Facebook on Tuesday morning took down a comic strip criticising the alleged inconsistent application of its community standards, the framework within which the social media giant takes action against comments and other material reported as offensive. The post was unblocked later in the evening.
“I made the comic because I often get threats and men say very vulgar things to me on Facebook,” Taneja said. “But I recently posted something about men being trash – literally, I said ‘men are trash’ – and Facebook took down my post and it blocked me [her personal profile]. It didn’t allow me to like, share, post, or message my friends for three days.”
What If All Comic Strip Characters Aged Naturally
On the forthcoming 100th anniversary of Gasoline Alley columnist Dan Tyree considers the idea of other comic strip characters aging at real time rate.
above: Gasoline Valley” by Harvey Kurtzman and Bill Elder (via Jeff Overturf)
– “Hi and Lois”: Baby Trixie, all grown up, joins a class-action lawsuit concerning the skin damage caused by Mr.

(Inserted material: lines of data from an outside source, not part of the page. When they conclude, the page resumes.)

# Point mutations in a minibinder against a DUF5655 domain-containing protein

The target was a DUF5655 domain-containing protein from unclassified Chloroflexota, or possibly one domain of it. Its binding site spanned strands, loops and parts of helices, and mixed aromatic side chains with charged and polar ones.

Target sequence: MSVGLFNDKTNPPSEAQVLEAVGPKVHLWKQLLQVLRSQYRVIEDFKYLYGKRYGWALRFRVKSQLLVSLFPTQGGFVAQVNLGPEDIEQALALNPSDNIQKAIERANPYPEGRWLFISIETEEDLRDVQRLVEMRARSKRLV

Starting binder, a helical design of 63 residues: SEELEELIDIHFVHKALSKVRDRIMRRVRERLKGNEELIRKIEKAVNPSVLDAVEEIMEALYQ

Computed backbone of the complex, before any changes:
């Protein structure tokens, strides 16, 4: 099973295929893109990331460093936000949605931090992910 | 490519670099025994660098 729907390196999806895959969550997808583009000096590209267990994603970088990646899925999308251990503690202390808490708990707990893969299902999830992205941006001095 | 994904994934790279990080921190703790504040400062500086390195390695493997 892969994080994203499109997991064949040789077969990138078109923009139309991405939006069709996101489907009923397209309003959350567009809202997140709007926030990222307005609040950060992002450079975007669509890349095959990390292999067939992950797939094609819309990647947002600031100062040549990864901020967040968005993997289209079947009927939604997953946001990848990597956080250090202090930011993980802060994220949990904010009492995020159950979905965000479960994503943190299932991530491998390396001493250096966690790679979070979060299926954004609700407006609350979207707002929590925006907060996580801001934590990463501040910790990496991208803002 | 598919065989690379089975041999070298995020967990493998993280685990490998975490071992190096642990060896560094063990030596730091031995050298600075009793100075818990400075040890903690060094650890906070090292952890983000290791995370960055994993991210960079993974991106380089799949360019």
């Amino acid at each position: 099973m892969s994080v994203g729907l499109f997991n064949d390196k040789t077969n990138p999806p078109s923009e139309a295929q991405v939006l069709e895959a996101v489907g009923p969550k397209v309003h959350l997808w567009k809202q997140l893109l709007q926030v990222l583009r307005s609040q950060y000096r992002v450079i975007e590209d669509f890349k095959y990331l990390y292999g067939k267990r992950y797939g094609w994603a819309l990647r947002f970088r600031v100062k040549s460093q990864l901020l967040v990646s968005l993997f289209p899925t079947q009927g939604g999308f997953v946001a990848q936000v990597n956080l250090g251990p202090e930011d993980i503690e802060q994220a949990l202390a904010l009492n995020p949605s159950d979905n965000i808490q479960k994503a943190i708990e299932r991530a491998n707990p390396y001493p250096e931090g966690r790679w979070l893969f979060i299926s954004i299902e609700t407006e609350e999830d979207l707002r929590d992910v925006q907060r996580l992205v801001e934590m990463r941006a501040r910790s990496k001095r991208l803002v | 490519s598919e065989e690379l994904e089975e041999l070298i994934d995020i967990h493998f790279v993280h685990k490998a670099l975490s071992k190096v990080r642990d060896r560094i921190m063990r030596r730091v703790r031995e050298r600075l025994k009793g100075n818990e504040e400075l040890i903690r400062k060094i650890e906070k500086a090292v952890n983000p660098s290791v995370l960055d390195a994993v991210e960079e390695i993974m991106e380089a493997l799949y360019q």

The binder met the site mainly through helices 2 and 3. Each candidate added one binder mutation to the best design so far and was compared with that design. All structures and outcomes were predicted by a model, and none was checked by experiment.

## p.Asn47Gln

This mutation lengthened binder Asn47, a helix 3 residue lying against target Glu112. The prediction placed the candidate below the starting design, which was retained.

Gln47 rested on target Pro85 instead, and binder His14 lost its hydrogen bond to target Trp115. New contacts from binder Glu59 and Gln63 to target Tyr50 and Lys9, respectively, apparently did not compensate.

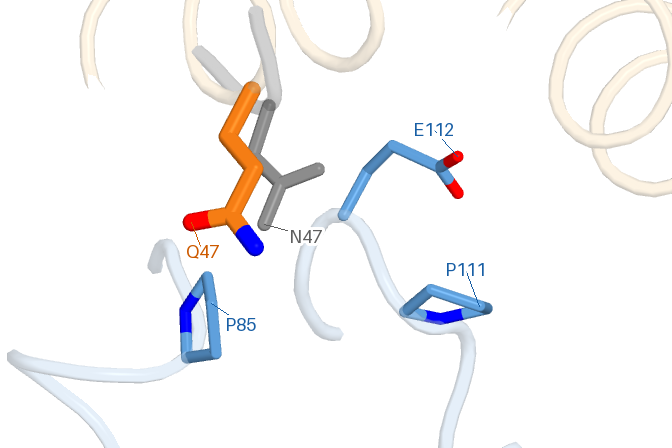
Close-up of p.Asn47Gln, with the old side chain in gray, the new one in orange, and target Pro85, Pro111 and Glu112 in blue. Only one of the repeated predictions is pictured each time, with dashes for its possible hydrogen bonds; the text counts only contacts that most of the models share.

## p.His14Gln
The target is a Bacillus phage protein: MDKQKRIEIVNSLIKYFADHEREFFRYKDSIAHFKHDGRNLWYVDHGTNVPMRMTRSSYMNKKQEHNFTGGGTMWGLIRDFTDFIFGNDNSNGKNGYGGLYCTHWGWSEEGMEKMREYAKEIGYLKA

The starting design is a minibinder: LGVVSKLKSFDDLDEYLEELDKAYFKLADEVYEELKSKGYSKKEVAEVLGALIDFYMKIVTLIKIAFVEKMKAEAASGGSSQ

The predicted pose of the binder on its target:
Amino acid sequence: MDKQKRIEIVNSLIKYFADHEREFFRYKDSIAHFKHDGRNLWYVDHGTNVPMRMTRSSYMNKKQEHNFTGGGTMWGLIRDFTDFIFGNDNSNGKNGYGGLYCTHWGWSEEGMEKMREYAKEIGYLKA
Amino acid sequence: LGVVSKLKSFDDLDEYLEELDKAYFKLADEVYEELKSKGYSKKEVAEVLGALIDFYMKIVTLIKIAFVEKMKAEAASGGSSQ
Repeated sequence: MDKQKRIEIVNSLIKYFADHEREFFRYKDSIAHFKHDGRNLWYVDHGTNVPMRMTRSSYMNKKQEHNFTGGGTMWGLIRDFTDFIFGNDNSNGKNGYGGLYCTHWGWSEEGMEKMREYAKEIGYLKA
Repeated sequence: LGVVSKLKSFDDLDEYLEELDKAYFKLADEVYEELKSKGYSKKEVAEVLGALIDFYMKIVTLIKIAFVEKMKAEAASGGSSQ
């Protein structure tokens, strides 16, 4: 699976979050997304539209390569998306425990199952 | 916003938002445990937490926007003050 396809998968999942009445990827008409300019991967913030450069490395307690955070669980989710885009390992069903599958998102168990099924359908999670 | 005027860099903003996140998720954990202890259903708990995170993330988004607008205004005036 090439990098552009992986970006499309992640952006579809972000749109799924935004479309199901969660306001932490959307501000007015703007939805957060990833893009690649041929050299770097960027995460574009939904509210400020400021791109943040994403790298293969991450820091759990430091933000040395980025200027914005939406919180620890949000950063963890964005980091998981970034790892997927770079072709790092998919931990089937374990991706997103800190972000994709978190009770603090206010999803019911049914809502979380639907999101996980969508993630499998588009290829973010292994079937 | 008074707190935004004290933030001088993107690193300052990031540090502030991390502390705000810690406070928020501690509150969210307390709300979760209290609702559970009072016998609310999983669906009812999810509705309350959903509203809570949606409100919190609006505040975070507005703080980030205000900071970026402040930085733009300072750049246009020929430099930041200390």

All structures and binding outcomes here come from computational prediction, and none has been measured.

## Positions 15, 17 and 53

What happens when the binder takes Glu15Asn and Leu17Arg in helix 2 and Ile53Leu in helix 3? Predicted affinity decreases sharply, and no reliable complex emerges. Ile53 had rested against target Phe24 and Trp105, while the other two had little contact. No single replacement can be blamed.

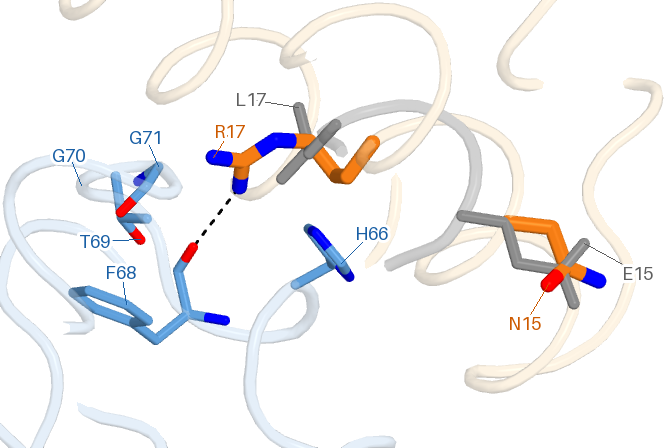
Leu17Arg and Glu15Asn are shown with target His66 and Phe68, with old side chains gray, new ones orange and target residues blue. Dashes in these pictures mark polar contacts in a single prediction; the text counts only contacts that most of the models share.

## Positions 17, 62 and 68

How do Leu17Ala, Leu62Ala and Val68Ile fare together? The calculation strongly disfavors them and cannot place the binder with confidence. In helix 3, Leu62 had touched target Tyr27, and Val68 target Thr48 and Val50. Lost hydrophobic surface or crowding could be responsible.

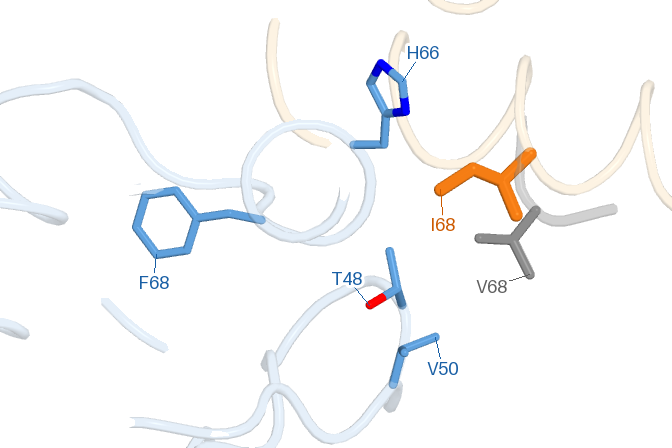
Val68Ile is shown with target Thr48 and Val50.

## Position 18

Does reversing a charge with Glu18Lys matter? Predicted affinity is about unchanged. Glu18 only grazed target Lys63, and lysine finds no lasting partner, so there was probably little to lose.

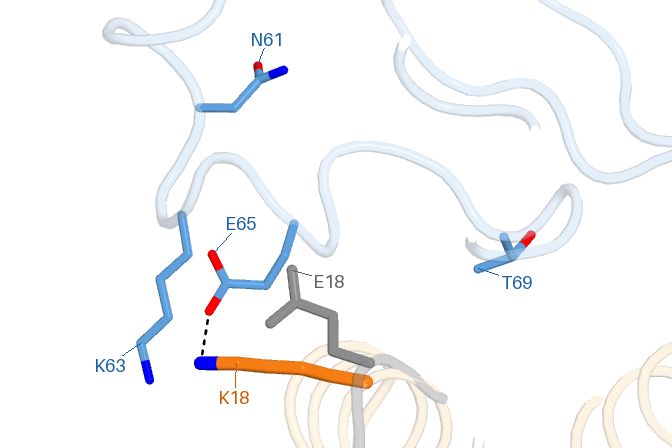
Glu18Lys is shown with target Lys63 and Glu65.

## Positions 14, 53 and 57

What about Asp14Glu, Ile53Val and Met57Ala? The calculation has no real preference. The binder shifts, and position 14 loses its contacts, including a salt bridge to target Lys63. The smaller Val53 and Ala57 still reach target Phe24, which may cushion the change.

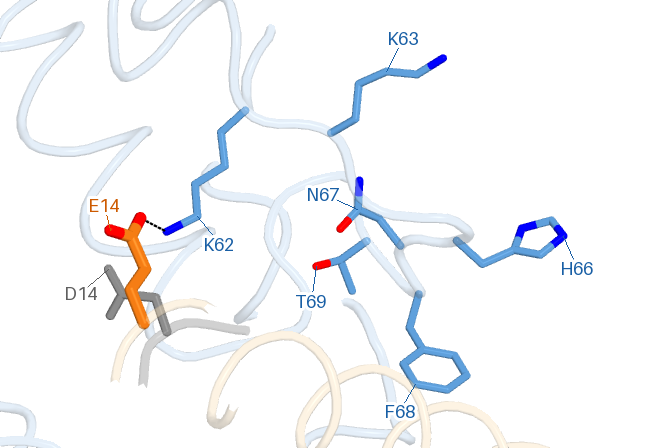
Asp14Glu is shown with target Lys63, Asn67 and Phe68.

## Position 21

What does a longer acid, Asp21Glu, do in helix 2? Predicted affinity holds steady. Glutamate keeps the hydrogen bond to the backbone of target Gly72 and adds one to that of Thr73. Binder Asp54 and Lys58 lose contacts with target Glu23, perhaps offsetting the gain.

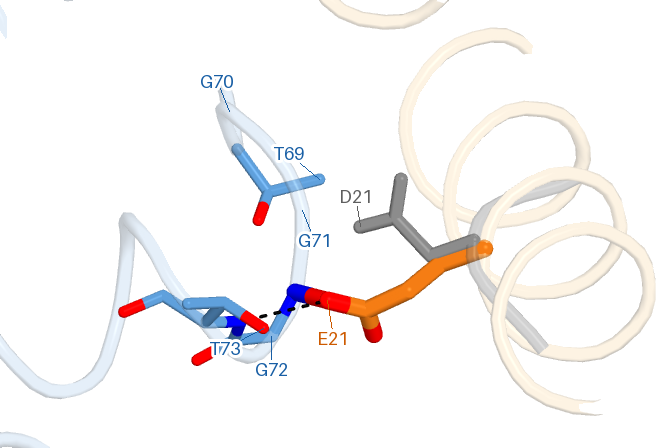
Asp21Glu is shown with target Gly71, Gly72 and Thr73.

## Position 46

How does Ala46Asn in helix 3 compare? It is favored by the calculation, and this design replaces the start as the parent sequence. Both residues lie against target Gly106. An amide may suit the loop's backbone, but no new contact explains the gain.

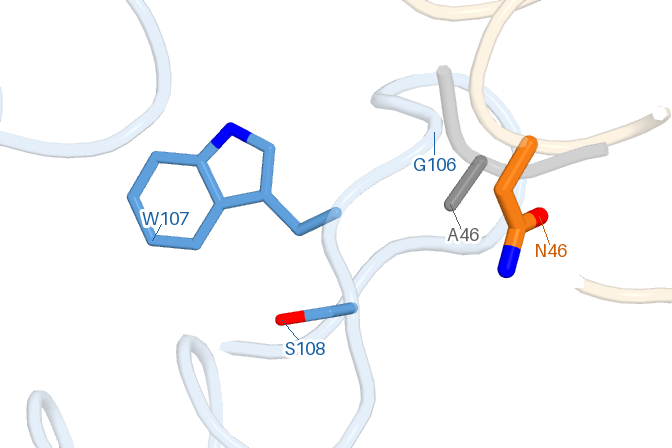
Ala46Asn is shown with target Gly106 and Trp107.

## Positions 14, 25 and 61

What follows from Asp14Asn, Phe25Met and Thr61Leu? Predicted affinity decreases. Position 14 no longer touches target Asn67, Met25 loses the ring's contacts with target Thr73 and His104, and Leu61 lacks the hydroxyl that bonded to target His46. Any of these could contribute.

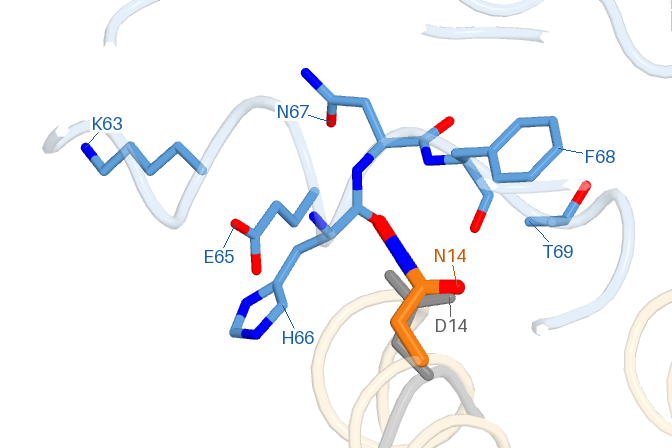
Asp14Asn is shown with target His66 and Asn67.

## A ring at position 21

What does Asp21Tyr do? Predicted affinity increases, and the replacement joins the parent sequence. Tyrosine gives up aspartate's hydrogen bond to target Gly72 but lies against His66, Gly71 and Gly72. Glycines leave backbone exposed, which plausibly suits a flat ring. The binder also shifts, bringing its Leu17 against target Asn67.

Sunbeam.
– “B.C.”: Our heretofore urbane cavemen get stuck in the crotchety rut of ranting to their descendants about having to walk to school in an Ice Age, uphill both ways.
Dan Tyree’s full column from the Red Bluff Daily News.
Cartoonists Share Their Favorite Election Comics
Tea, at Comics Kingdom, polled cartoonists about their favorite election related comics.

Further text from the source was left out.